ECLI:NL:CRVB:2011:BR4303
Centrale Raad van Beroep
- Hoger beroep
- Rechtspraak.nl
Afwijzing verzoek om herziening van een eerdere uitspraak inzake deelname aan de vrijwillige voortgezette verzekering AOW
In deze zaak heeft de Centrale Raad van Beroep op 5 augustus 2011 uitspraak gedaan op een verzoek om herziening van een eerdere uitspraak van de Raad van 31 december 2008. Verzoeker, die in het verleden premies voor de Algemene Ouderdomswet (AOW) heeft betaald, verzocht om herziening van de afwijzing van zijn verzoek om deelname aan de vrijwillige voortgezette verzekering. De Sociale verzekeringsbank (Svb) had eerder geoordeeld dat verzoeker niet in aanmerking kwam voor deze verzekering, omdat er geen feiten of omstandigheden waren die dit rechtvaardigden. Tijdens de zitting op 24 juni 2011 was verzoeker niet aanwezig, maar de Svb werd vertegenwoordigd door mr. M.F. Sturmans.
De Raad overwoog dat het bijzondere rechtsmiddel van herziening enkel kan worden ingeroepen op basis van nieuwe feiten of omstandigheden, zoals vastgelegd in artikel 8:88 van de Algemene wet bestuursrecht (Awb). Verzoeker heeft echter geen nieuw feit of nieuwe omstandigheid kunnen aanvoeren die de eerdere beslissing zou kunnen veranderen. De Raad bevestigde dat de eerdere uitspraak van de rechtbank Roermond, die de afwijzing van de Svb had bekrachtigd, terecht was. De Raad concludeerde dat het verzoek om herziening moest worden afgewezen, en er was geen aanleiding voor een proceskostenveroordeling.

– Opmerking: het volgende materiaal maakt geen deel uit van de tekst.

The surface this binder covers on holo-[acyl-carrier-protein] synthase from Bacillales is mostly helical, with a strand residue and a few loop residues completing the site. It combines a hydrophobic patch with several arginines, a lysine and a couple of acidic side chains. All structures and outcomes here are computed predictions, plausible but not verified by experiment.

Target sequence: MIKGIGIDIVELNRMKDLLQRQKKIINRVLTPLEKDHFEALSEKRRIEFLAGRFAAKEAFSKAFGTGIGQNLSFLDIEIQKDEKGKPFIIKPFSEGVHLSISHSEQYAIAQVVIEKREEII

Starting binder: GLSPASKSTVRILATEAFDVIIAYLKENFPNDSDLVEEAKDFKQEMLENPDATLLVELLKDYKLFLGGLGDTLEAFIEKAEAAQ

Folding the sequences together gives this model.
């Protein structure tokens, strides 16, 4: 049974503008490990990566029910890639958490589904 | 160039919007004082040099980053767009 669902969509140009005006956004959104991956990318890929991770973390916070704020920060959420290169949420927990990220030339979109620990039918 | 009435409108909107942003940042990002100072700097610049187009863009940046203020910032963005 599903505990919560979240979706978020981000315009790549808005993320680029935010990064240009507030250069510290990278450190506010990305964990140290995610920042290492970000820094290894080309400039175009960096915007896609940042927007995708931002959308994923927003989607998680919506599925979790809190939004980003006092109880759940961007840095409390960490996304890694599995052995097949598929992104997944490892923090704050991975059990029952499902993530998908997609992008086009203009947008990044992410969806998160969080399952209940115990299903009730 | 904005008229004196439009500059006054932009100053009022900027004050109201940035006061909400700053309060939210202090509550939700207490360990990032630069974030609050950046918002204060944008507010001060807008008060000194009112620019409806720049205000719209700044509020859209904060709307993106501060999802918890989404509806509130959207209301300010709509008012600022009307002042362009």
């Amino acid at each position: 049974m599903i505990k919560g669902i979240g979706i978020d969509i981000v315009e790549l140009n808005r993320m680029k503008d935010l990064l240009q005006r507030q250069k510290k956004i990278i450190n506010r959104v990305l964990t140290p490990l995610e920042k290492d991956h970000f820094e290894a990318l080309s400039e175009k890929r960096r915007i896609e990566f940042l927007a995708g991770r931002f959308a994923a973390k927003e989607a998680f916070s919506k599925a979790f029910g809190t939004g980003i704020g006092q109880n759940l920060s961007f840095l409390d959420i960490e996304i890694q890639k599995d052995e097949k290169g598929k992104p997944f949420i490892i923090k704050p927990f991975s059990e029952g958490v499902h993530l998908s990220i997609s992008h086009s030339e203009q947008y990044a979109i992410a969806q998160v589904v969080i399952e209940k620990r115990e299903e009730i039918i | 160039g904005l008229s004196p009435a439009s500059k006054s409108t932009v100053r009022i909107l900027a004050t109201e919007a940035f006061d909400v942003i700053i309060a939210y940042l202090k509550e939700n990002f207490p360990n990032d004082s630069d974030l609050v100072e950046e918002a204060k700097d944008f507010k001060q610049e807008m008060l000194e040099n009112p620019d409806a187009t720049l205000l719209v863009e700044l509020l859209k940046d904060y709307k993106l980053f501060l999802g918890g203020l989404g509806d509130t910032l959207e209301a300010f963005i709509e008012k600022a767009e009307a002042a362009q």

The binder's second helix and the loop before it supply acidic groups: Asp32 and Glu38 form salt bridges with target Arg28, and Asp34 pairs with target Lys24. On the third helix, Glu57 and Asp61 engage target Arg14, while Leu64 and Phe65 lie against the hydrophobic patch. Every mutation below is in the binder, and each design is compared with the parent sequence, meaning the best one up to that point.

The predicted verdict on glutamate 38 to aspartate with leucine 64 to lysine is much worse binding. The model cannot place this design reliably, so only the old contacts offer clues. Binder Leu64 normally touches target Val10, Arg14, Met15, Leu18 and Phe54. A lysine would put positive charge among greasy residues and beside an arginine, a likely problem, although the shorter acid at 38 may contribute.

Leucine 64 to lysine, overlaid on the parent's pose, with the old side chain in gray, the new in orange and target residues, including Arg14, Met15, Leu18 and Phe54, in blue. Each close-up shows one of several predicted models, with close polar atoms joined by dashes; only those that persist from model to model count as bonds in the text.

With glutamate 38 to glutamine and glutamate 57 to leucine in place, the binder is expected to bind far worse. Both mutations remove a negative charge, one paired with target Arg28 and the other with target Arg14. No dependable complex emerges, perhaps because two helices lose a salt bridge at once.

De uitspraak werd gedaan door E.E.V. Lenos, in aanwezigheid van griffier M.R. van der Vos, en werd openbaar uitgesproken op dezelfde datum. De Raad benadrukte dat het herzieningsverzoek niet bedoeld is voor een hernieuwde discussie over de zaak, maar enkel voor het aanvoeren van nieuwe feiten die niet eerder bekend waren.